In previous work, a similar CMap‐based strategy was used to identify compounds that could revert the diseased transcriptional profile of human tissue from epilepsy‐affected brains. Next, a selection of compounds was functionally tested in a behavioral assay with zebrafish larvae and was found to suppress PTZ‐induced seizures. In the present follow‐up study, Morgan Sturgeon and coworkers discovered that naltrexone, a compound previously found in the C‐Map query, was able to decrease the abnormal locomotion of PTZ‐treated zebrafish larvae and homozygous scn1Lab mutant (scn1Lab−/−) zebrafish.

The latter mutant fish represent a model of Dravet syndrome (DS), a severe and highly drug‐resistant developmental and epileptic encephalopathy, in the majority of cases due to SCN1A gene mutations, with onset of recurrent seizures during the first year of life of patients. Of note, the zebrafish DS model was previously used to identify potential treatment options for Dravet syndrome and to further decipher the mechanism of action of fenfluramine, a therapeutic that together with cannabidiol is now considered second‐line treatment for DS patients. ,

In addition to the effects observed in the zebrafish models, naltrexone was also able to reduce in vitro neocortical seizure‐like events in brain slices of adult WT mice, and to decrease in vivo the number and duration of PTZ‐induced convulsive seizures in mice.

The results of the current study therefore confirm the possibility of using certain opioids as ASMs, at least in specific conditions. Naltrexone is presently used in the clinic for treating alcohol use disorder and manage opioid abuse. , The compound is considered a nonselective opioid receptor antagonist, although there is a significantly higher affinity for μ‐receptors than for κ‐ and δ‐receptors (Ki: 0.89 nM, 20.2 nM and 64.1 nM, respectively). As a result, naltrexone has been found to produce a nearly complete blockade of μ‐receptors in humans at a dose of 50 mg/day, compared with 20% to 35% blockage of δ‐receptors.

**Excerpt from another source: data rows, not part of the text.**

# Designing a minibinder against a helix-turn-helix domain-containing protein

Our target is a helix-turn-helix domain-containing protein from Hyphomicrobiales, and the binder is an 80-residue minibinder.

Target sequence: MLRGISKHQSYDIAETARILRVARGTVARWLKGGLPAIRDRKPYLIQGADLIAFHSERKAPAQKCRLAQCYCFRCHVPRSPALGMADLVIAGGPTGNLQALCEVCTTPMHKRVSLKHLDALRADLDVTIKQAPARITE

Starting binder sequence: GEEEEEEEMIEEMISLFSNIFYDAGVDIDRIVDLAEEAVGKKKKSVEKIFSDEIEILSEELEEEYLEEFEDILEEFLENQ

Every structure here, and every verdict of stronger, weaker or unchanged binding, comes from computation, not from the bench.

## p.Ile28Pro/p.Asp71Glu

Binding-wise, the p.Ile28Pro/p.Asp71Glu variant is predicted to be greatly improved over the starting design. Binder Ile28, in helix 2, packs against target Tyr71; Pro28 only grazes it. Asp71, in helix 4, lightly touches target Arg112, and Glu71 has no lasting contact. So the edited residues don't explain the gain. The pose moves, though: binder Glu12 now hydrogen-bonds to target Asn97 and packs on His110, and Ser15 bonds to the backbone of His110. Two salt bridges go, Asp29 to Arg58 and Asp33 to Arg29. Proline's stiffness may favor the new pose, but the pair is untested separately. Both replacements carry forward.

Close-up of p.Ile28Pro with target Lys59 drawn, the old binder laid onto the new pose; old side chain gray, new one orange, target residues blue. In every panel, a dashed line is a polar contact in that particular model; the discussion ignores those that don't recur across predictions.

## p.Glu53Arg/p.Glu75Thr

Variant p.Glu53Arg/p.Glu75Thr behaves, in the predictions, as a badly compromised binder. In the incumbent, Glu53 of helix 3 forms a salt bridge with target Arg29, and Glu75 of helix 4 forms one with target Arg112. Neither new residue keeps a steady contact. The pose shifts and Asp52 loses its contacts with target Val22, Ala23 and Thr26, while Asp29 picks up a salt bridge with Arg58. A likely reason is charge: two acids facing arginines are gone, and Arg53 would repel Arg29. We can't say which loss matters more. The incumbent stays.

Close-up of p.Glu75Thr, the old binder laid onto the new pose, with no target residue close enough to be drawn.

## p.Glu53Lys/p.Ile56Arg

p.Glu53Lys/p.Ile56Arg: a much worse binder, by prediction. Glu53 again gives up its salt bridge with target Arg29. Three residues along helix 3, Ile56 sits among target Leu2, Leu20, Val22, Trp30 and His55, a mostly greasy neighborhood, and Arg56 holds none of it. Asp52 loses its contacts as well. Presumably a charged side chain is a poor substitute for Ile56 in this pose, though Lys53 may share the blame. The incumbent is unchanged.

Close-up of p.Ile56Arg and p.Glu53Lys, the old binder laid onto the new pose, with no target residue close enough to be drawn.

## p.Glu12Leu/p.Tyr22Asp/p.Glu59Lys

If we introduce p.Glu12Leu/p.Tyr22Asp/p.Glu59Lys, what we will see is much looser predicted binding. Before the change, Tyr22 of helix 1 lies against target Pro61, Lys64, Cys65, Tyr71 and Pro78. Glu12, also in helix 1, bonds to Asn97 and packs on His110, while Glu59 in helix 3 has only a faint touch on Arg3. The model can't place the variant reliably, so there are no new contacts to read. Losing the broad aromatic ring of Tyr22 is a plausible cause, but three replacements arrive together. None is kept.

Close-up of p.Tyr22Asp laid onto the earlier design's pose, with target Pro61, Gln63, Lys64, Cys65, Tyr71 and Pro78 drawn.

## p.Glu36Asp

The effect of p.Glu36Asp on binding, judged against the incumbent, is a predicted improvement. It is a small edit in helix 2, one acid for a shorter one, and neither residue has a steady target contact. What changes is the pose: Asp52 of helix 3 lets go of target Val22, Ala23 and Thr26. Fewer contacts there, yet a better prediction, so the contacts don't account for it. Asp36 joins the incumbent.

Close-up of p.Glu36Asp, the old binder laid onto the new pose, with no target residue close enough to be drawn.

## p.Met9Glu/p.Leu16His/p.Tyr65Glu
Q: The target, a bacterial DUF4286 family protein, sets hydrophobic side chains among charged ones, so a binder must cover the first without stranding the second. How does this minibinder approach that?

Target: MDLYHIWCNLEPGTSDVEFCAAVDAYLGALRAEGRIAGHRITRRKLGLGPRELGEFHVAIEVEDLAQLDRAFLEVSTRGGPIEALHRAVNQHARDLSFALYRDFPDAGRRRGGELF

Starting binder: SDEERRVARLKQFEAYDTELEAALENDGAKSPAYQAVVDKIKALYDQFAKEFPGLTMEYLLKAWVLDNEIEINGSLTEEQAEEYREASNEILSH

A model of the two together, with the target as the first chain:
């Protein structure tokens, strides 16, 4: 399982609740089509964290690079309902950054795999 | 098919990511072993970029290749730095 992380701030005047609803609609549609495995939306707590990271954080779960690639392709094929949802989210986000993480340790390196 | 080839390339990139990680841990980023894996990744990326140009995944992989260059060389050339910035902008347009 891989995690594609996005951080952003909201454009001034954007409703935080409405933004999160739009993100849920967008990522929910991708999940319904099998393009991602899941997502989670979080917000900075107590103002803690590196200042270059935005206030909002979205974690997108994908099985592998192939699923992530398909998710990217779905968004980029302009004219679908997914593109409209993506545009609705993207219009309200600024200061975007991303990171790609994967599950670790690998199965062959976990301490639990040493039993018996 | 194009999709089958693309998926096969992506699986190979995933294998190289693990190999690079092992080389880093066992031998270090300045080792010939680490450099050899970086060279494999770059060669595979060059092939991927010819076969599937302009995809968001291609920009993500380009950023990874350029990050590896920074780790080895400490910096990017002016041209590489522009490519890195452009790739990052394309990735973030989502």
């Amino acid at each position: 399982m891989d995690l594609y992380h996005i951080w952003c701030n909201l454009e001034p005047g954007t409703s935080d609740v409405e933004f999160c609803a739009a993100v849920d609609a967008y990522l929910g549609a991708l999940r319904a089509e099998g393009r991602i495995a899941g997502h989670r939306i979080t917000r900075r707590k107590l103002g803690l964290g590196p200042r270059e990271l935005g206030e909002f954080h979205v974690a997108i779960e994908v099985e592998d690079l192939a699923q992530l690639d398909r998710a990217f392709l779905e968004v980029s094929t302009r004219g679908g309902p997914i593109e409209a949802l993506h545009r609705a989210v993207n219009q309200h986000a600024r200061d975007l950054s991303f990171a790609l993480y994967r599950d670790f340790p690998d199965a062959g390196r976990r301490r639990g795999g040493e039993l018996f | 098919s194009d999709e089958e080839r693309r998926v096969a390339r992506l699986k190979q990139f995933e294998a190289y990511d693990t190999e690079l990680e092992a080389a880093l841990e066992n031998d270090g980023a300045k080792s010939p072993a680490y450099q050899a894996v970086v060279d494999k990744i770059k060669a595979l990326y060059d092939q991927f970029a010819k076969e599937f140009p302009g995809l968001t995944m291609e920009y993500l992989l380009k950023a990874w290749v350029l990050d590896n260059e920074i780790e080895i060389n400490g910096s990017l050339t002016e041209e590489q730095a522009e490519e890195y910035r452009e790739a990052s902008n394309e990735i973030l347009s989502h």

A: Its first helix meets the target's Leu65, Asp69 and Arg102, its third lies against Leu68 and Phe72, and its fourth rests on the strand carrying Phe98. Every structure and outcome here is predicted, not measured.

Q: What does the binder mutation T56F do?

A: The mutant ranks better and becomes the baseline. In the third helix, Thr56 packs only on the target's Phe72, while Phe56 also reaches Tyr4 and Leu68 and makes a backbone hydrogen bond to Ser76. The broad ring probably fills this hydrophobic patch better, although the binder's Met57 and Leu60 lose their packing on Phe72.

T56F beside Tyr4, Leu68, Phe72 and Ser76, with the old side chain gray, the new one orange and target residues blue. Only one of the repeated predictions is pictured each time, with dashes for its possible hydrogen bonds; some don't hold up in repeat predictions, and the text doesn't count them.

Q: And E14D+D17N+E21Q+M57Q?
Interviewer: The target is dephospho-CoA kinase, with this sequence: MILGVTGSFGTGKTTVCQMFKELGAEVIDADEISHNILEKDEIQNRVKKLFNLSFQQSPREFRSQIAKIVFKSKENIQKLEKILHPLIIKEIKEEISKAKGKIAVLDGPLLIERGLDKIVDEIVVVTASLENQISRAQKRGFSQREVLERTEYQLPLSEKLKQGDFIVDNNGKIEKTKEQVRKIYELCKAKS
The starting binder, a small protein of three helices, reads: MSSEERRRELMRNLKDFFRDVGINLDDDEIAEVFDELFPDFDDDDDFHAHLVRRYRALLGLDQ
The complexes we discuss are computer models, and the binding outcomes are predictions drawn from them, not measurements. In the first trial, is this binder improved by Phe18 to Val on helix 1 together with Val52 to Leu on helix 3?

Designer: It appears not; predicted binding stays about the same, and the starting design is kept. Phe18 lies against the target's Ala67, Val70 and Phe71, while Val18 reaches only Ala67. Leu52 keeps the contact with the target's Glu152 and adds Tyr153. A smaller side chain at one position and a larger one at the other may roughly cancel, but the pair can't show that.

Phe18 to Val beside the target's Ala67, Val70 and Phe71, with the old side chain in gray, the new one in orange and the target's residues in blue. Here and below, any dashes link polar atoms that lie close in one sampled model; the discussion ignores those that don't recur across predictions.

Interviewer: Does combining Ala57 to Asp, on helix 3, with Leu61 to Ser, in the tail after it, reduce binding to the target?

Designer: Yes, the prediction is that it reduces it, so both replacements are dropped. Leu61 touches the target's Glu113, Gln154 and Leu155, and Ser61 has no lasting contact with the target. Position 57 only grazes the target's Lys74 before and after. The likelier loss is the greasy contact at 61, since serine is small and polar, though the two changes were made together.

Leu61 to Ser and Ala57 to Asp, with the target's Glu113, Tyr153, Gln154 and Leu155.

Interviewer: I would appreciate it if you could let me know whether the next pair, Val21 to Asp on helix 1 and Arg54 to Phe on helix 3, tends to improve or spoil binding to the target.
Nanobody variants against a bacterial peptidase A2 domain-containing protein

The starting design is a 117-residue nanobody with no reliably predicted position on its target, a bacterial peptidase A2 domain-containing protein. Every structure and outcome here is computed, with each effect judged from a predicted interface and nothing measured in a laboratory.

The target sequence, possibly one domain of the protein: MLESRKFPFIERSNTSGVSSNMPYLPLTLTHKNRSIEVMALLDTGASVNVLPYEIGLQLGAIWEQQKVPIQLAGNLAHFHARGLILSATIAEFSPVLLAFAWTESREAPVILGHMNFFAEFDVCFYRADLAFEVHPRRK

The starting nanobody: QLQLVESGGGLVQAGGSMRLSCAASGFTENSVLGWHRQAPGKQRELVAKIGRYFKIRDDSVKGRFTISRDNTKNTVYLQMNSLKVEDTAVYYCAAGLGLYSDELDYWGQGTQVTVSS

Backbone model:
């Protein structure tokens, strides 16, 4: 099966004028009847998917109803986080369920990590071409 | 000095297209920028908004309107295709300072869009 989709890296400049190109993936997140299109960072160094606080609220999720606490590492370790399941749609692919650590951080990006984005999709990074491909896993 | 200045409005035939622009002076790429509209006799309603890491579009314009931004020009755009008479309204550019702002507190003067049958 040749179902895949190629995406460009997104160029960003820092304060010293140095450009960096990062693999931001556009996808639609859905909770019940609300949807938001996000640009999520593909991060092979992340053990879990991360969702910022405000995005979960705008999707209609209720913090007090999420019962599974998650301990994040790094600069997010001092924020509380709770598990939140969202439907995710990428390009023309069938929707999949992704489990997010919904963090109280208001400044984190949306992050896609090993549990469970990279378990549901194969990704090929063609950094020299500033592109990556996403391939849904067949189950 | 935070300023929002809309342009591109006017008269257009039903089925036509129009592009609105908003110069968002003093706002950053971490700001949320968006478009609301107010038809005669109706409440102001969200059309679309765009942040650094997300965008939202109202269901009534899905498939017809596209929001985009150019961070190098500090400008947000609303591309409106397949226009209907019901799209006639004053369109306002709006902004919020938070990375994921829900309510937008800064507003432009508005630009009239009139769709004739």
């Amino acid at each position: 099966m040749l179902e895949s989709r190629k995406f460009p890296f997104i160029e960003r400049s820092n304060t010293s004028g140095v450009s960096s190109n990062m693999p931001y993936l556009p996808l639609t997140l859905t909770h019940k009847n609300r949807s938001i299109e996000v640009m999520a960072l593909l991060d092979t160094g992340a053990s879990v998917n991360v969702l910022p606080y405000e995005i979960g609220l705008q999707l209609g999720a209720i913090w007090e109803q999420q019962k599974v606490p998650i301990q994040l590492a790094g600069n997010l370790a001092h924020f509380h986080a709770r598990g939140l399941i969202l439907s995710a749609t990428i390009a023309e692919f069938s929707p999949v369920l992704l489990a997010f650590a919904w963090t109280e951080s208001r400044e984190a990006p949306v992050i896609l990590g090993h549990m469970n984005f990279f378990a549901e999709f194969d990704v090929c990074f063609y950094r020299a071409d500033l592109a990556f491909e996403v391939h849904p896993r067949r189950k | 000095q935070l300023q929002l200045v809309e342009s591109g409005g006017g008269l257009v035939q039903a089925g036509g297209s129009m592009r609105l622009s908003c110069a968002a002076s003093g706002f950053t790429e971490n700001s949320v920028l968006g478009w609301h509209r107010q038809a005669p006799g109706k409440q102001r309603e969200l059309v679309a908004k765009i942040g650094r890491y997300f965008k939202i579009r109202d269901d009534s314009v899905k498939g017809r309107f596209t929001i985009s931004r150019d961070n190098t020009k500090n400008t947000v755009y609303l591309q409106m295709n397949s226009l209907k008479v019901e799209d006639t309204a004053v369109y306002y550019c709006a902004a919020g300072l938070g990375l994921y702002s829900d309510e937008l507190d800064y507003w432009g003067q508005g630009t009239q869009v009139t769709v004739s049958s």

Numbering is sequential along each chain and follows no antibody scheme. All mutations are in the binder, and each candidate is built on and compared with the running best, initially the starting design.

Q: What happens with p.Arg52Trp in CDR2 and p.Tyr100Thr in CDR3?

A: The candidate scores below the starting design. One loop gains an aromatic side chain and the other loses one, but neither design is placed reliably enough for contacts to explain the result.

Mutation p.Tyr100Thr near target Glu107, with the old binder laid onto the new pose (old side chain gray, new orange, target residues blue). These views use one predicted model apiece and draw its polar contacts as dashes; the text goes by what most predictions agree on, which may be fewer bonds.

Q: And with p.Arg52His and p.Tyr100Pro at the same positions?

In previous studies, naltrexone has demonstrated antiseizure but also proseizure effects at different doses using different animal models. It is therefore tempting to think that the conflicting profile of the compound largely depends on the amount of different opioid receptors occupied, in combination with their relative distribution across different areas of the brain and the epileptic foci involved. In the current study, the homozygous scn1Lab mutant zebrafish larvae were exposed by immersion to 75 μM naltrexone at 7dpf (days post‐fertilization), but it is presently not known how much compound entered the brain, and what the affinity is for the zebrafish's individual opioid receptors. Future work could address these pending issues with the goal of further deciphering the mechanistic background of the results and translating the present findings to the clinic.

In conclusion, the data show that a combined CMap‐zebrafish drug discovery strategy can be successfully applied to find antiseizure hits and identify novel pharmacological applications in the field of epilepsy.

CONFLICT OF INTERESTS

I have no conflicts of interests to disclose. I confirm that I have read the Journal's position on issues involved in ethical publication and affirm that this report is consistent with those guidelines.